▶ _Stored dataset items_
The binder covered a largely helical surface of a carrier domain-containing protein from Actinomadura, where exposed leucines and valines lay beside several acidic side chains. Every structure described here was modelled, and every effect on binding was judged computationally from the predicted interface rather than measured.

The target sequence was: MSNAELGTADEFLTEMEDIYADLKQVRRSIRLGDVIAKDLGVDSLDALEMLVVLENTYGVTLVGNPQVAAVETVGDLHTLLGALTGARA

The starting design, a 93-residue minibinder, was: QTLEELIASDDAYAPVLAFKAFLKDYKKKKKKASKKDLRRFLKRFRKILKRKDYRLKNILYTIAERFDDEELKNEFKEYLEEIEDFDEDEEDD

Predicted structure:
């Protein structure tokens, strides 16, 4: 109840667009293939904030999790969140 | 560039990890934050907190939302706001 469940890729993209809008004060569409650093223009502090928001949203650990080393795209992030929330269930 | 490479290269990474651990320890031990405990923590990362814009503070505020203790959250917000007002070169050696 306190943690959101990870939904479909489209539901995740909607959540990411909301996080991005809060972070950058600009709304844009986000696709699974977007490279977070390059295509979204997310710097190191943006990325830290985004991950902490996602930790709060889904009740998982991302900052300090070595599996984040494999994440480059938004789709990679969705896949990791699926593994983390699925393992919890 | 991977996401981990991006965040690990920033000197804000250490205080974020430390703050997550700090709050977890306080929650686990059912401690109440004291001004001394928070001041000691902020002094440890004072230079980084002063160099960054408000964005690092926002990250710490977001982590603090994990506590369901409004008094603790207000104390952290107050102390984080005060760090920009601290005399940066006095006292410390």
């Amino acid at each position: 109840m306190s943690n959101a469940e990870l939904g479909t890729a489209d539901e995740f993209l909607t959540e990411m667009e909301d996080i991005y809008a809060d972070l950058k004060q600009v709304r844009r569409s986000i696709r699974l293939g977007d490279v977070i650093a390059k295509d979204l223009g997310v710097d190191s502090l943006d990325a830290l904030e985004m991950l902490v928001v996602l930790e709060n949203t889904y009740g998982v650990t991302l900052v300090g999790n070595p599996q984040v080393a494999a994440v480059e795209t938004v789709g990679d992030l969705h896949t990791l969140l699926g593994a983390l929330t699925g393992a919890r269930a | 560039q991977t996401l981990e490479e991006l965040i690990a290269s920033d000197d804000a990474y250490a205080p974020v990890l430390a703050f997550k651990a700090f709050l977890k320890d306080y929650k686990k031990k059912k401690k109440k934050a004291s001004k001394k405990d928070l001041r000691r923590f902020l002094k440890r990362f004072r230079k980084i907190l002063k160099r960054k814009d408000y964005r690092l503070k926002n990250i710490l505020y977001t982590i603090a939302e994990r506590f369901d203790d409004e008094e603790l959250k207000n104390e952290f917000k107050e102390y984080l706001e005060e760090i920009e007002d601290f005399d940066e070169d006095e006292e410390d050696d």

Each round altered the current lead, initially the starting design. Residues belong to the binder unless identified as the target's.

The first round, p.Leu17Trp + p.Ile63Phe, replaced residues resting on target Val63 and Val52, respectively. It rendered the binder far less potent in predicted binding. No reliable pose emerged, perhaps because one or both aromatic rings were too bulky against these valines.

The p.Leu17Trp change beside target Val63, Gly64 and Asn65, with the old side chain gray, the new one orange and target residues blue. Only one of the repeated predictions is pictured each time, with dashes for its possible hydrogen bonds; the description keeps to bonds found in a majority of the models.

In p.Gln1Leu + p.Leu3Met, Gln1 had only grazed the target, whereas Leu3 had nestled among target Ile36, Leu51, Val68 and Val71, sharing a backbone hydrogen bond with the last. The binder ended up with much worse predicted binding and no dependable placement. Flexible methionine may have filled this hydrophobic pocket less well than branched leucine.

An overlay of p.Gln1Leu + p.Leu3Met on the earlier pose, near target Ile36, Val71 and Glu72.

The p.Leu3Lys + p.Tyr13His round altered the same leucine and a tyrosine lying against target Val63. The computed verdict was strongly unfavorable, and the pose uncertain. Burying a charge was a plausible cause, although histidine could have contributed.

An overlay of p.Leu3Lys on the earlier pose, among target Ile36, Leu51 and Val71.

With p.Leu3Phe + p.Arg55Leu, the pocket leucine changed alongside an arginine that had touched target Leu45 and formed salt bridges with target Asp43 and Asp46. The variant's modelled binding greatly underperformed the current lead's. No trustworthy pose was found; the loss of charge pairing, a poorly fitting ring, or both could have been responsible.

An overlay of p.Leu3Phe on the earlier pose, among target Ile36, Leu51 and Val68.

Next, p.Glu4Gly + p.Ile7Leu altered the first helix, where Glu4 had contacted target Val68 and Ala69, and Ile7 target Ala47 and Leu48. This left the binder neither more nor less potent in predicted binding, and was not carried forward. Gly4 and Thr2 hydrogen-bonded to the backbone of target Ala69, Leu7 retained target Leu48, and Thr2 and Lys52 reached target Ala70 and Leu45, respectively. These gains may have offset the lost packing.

▶ _YOUR GOAL_
Your answer should be the lines above from the one containing "An overlay of p.Leu3Lys" through the one containing "An overlay of p.Leu3Phe", copied exactly and with both ends kept.

▶ _EXERCISE SOLUTION_
An overlay of p.Leu3Lys on the earlier pose, among target Ile36, Leu51 and Val71.

With p.Leu3Phe + p.Arg55Leu, the pocket leucine changed alongside an arginine that had touched target Leu45 and formed salt bridges with target Asp43 and Asp46. The variant's modelled binding greatly underperformed the current lead's. No trustworthy pose was found; the loss of charge pairing, a poorly fitting ring, or both could have been responsible.

An overlay of p.Leu3Phe on the earlier pose, among target Ile36, Leu51 and Val68.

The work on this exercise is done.